By cooling these regions after a workout, you allow your muscle cells to cool back to a state where the enzymes they use to preform work are once again in an active state.  According to Stanford, this is “essentially resetting the muscle’s state of fatigue.”  The results are immediate.  Lately, I have had to think about which body parts I just worked on when reviewing my workouts.  The painful muscle fatigue that I was so used to, that I thought was necessary to grow, no longer exists just a few minutes after my workouts.  You can train more often and more intensely, similar to the effects one see when using steroids.  You can walk around with no pain after doing your heavy squats and deadlifts!  The results literally blow my mind.  In fact, the only time I have been sore over the last week was the day after I walked uphill for an hour, which made my calves a bit sore.  The 400 pound free-weight squats to failure?  No soreness at all.  The difference?  I didn’t use this technique after the uphill walk.  I would not believe this had I not experienced it.  Ok, so how am I doing this?

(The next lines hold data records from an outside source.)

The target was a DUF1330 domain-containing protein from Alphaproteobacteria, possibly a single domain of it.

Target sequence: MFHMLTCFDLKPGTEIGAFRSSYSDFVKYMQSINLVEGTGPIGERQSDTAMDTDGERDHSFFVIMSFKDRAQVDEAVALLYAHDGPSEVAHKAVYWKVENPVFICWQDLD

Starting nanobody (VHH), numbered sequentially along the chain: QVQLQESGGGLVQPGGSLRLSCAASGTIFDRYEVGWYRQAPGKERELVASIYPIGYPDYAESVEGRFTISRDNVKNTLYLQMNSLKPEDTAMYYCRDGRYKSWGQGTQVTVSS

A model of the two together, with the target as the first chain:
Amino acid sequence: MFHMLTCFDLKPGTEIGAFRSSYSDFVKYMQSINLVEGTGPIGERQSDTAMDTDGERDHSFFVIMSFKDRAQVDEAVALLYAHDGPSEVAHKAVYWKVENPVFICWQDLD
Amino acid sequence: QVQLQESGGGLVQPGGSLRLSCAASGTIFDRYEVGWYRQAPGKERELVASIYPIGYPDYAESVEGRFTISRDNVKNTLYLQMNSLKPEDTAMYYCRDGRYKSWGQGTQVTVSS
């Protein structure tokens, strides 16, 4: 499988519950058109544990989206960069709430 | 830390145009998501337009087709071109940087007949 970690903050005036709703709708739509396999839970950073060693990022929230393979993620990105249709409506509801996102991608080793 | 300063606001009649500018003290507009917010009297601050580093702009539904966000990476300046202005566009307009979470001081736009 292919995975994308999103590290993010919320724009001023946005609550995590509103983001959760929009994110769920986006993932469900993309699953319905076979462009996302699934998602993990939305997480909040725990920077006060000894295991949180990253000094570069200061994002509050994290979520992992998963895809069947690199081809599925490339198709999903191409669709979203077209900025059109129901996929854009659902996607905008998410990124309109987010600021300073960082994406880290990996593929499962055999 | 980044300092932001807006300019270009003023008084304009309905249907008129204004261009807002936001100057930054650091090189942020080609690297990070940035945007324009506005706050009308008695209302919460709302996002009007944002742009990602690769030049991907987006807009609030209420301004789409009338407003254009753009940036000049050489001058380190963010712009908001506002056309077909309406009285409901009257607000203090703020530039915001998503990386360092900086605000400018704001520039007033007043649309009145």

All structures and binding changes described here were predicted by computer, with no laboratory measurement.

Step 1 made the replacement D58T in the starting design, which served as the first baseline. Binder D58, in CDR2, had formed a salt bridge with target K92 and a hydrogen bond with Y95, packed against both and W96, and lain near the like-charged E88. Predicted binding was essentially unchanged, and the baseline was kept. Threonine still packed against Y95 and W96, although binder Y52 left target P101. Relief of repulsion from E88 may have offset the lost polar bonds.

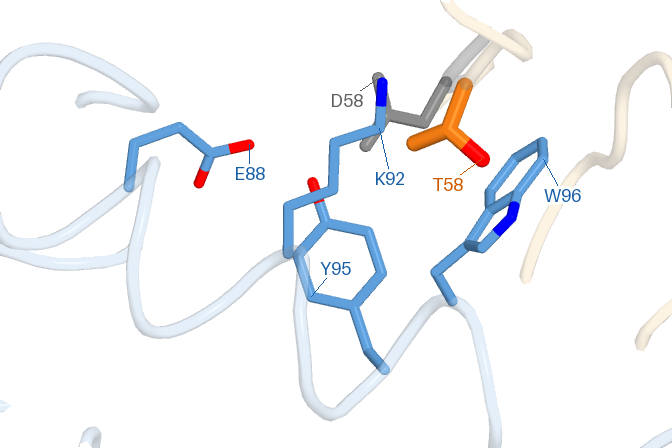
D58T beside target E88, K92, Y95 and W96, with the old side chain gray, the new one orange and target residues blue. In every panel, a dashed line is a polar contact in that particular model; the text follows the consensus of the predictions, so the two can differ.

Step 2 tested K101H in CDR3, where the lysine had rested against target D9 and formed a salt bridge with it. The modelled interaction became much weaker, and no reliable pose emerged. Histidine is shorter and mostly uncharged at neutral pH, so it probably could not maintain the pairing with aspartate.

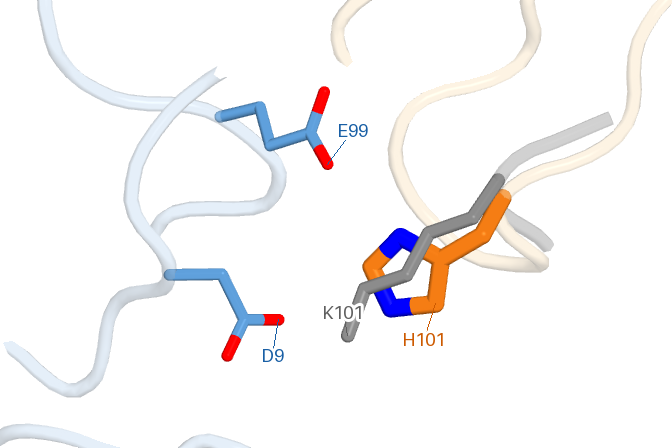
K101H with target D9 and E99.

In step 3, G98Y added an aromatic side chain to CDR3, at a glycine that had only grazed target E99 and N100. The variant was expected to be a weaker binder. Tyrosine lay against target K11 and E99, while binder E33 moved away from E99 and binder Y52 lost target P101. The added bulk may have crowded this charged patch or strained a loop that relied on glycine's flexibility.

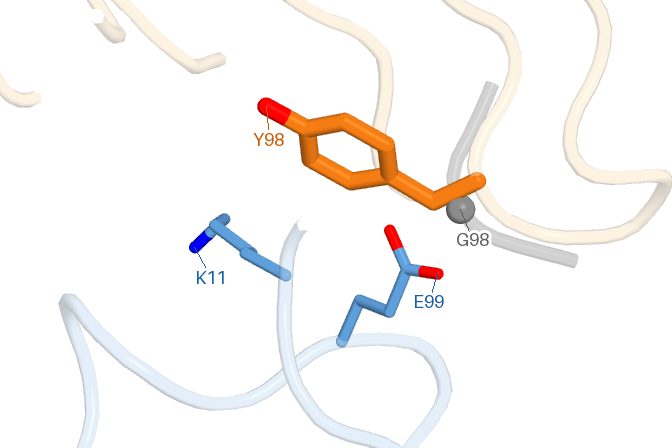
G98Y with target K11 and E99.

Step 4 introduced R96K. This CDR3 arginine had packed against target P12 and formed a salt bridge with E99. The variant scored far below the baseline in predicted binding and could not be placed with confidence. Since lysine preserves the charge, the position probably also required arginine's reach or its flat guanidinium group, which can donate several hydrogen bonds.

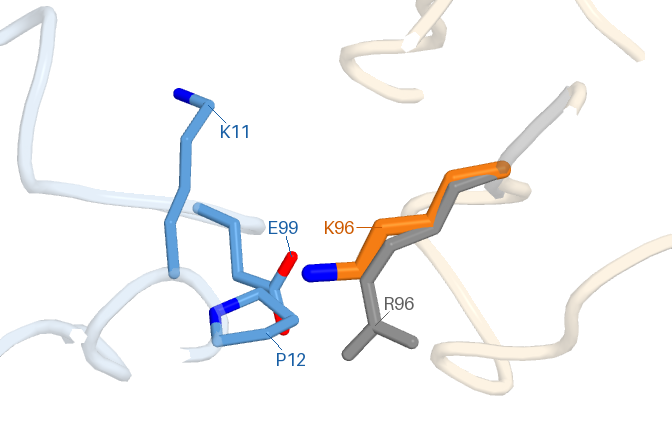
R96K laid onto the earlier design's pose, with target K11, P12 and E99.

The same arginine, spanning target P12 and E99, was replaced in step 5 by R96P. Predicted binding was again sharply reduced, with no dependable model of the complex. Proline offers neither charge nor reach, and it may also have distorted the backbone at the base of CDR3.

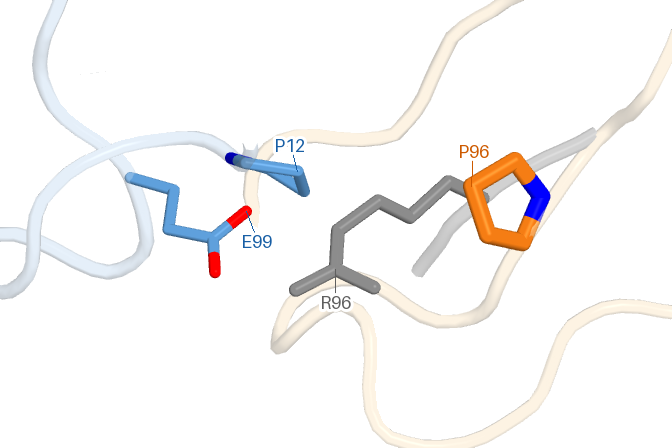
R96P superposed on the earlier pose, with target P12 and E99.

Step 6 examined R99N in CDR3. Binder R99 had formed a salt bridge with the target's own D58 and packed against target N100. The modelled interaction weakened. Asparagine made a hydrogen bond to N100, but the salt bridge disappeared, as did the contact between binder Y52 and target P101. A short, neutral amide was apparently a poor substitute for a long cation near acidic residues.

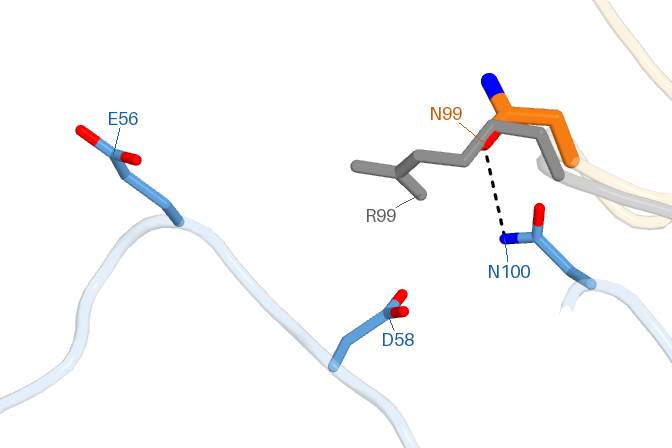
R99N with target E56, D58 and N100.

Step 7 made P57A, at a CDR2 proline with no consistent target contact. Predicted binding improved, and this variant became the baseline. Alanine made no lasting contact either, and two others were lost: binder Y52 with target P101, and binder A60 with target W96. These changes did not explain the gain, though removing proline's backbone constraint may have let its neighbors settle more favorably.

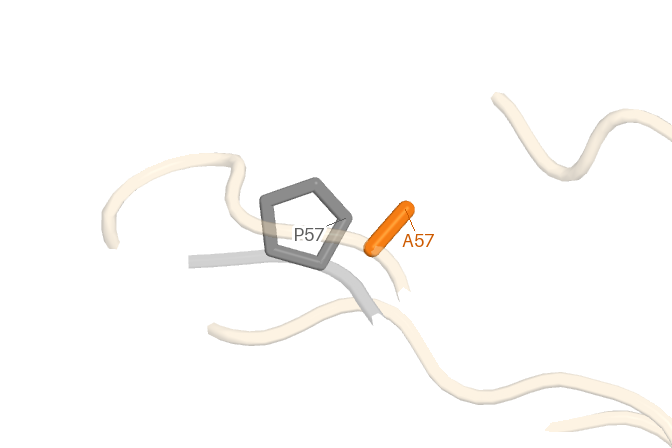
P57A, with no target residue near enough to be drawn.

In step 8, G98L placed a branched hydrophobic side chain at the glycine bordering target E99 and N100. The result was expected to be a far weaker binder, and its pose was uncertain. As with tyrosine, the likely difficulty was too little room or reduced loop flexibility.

The concept is simple, increase blood flow to the surface of the skin, then cool the regions where you find the AVAs, but not so much that you constrict the veins and actually reduce circulation to these areas.  I do this by filling up a 32 oz. sports drink bottle with cold tap water (not ice water, just cold tap water!), then hopping into the sauna for 5-10 minutes.  While I’m in there, my palms are wrapped firmly around the smoothest section of the bottle to get as much direct contact between my palms and the cool bottle as possible.  I rest like this for 5-10 minutes, I get out, I go home… that’s it.  When you walk back to your car you will know if this worked for you.  You will feel different than you usually do after a workout, especially if you worked your lower body.  No more waddling back to the car, you can proudly and painlessly walk back to your car instead.  As I mentioned, I am sharing this with all of you as somewhat of an experiment.  I want to see if this works for others and if it does, I think we should all be doing this after our workouts.  Please leave your feedback below – thanks!

Addendum:
I have been trying a few new things and wanted to share them with you.  I started using a 64 oz. bottle that is smoother allowing the water to stay cooler longer and to keep more of the bottle’s surface area in contact with the palms of my hands.  I have tried using the refrigerated water fountains for water and I see similar results with them as well.  Last night, for the first time, I hopped in the sauna after an exhaustive set of shoulders (DC training style) and after a half completed chest set.  Before getting in, I did the Hammer Strength shoulder press and got the weight 7 times, then a rest-pause (basically a deep-breathing 15 second pause), 2 reps, rest-pause and 1 final rep.  I finished that off with one 30 second static rep.  Then I warmed up and did one set to exhaustion on the Hammer Strength bench press.  After that, I sat in the sauna holding my bottle for only about 3 minutes, because I didn’t want to sweat too much before getting back onto the equipment.  When I returned to the shoulder press, the same weight felt much lighter than I expected and I was able to press the weight 5 more times.  The problem is that I don’t know my baseline, because I am usually so exhausted after the initial DC training set that I would never even attempt another set.  I can honestly say that just because I had to muscle strength to even attempt the exercise (and be able to press it 5 times, when I can only press it 7 times fresh), I definitely noticed a difference.